Fig 5. Sc/Y (N) vs Nd/Y (N)) for diamond inclusion garnets.
Fig 6. Sc/Y (N) vs Nd/Y (N)) for Cr-pyrope garnet in concentrate from kimberlite pipes. The field defined by peridotitic garnet inclusions in diamond is drawn from Fig. 5.

The significance of the range in the shapes of these patterns is evident in the plots of Nd/Y(N) versus Sc/Y (N) (Fig. 5 and Fig. 6). The Nd/Y ratio clearly distinguishes garnets with the sinuous REE pattern (Nd/Y >>1) from those with more typical LREE depleted patterns (Nd/Y <<1). Sc contents in Cr-pyrope garnet fall within a very restricted range (100-150 ppm) and because Sc appears to be preferentially accommodated into garnet during depletion, Sc/Y provides a measure of the depletion of HREE. Values of Sc/Y >>1 are indicative of the depleted compositions, whereas Sc/Y ~1 are obtained from undepleted lherzolitic garnets. The quadrant defined by Nd/Y >1 and Sc/Y >1 contains all of the diamond inclusion garnets and a significant number of garnets from the diamondiferous pipes. This plot and a plot of Zr/Y (N) versus Sc/Y (N) (not shown here) provide examples of the simple discrimination tests using the expanded trace element suite to estimate the diamond potential of a pipe. Diamondiferous pipes such as Sytykanskaya, Liqhobong, Newlands and Slave have up to 70% of the Cr-pyrope garnets plotting in the field defined by the diamond inclusions. In the low-grade Leicester pipe the proportion of concentrate diamonds in the diamond inclusion field is < 50%, and in the barren Uintjiesberg pipe the proportion is nil.

References

Griffin, W.L. and Ryan, C.G., 1995. J. Geochem. Explor., 53, 311-337.

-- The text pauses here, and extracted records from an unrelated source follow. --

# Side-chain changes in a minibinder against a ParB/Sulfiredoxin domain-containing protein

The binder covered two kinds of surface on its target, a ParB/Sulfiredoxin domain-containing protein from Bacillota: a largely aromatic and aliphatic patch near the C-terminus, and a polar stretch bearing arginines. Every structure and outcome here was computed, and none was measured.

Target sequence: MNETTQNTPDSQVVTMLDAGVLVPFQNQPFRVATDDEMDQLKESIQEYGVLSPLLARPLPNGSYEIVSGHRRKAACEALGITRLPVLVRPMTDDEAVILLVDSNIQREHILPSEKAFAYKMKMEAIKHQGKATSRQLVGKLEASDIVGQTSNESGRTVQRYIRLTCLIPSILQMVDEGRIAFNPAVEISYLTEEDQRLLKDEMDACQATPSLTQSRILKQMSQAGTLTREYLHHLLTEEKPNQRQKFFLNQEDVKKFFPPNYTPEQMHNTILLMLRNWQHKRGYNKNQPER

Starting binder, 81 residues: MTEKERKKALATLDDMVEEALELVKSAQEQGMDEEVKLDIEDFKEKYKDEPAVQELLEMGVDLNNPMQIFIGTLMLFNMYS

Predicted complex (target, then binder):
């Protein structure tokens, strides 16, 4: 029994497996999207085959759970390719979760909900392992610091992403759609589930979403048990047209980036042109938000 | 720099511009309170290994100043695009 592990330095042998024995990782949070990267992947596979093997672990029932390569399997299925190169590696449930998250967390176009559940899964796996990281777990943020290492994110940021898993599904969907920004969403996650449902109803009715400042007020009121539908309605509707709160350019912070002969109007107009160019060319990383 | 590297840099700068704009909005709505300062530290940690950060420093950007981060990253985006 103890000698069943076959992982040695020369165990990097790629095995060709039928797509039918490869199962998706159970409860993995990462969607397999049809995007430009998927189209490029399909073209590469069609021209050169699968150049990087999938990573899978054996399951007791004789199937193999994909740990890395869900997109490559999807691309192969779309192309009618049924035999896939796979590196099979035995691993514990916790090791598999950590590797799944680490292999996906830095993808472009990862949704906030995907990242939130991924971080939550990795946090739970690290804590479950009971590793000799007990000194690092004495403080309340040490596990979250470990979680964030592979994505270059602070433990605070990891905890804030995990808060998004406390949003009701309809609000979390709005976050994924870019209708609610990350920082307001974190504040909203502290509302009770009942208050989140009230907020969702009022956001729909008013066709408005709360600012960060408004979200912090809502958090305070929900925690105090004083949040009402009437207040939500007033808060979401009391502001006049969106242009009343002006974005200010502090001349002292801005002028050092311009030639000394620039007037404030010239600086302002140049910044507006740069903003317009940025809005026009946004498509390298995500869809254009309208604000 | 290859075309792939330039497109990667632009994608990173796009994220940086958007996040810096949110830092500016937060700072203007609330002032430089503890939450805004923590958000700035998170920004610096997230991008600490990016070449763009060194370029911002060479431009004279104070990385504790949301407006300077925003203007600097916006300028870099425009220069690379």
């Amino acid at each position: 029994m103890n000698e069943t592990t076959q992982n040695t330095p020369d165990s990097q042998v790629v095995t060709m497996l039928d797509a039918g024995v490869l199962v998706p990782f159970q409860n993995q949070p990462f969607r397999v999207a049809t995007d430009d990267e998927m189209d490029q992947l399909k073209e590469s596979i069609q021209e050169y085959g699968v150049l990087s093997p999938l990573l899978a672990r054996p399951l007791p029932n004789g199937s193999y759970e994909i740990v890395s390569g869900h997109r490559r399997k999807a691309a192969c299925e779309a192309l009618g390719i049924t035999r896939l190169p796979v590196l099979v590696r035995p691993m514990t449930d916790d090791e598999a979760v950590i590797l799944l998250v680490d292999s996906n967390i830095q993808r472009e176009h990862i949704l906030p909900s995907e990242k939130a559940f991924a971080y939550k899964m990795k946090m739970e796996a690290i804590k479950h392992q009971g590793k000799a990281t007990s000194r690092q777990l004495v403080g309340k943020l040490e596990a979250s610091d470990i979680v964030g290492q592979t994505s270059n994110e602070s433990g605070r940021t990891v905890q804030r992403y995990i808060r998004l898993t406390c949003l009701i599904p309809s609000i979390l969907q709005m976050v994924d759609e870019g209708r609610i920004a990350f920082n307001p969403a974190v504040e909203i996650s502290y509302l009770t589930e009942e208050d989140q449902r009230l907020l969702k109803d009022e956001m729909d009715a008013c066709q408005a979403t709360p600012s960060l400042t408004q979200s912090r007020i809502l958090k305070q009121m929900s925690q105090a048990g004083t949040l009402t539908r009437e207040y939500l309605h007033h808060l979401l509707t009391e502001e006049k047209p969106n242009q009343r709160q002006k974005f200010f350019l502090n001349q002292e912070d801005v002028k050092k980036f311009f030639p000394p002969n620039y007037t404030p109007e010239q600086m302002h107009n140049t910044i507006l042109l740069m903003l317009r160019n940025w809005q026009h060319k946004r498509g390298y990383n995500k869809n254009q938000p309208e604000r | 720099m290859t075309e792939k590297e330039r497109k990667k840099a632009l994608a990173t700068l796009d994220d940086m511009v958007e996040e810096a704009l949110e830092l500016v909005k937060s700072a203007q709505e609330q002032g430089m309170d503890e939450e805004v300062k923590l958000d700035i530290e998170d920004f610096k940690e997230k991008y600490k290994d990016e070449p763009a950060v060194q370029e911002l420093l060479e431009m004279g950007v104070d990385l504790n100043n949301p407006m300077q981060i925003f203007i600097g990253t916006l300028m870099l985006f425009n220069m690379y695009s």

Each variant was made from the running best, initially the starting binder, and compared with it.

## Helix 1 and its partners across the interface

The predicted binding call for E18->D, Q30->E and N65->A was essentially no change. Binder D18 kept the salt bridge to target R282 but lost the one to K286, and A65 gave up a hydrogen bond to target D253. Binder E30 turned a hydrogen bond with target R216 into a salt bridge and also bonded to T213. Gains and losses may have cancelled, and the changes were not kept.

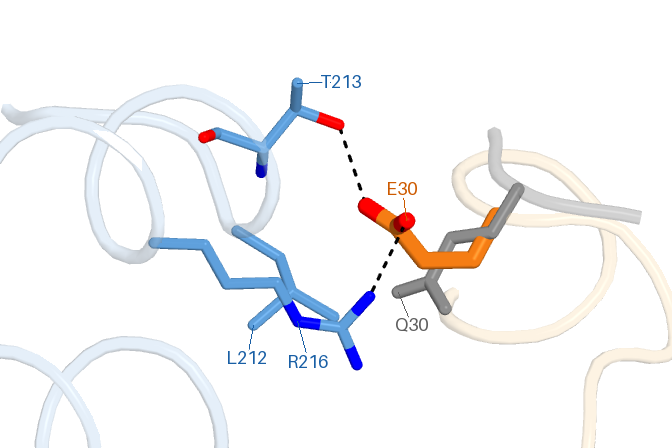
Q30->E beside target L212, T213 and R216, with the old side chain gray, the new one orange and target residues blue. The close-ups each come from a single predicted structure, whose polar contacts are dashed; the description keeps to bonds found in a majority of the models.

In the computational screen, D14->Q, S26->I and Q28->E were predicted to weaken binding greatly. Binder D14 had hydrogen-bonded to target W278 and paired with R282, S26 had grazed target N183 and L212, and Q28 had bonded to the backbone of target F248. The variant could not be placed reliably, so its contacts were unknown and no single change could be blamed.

Griffin, W.L., Gurney, J.J. and Ryan, C.G., 1992. Contrib. Mineral. Petrol., 110, 1-15.

Griffin, W.L., Sobolev, N.V., Ryan, C.G., Pokhilenko, N.P., Win, T.T. and Yefimov, Y., 1993. Lithos, 29, 235-256

Norman, M.D., Pearson, N.J., Sharma, A. and Griffin, W.L., 1996. Geostandards Newsletter, 20, 247-261.

Shimizu, N. and Richardson, S., 1987. Geochim. Cosmochim. Acta, 51, 755-758.

Shimizu, N. and Sobolev, N.V., 1995. Nature, 375, 394-397.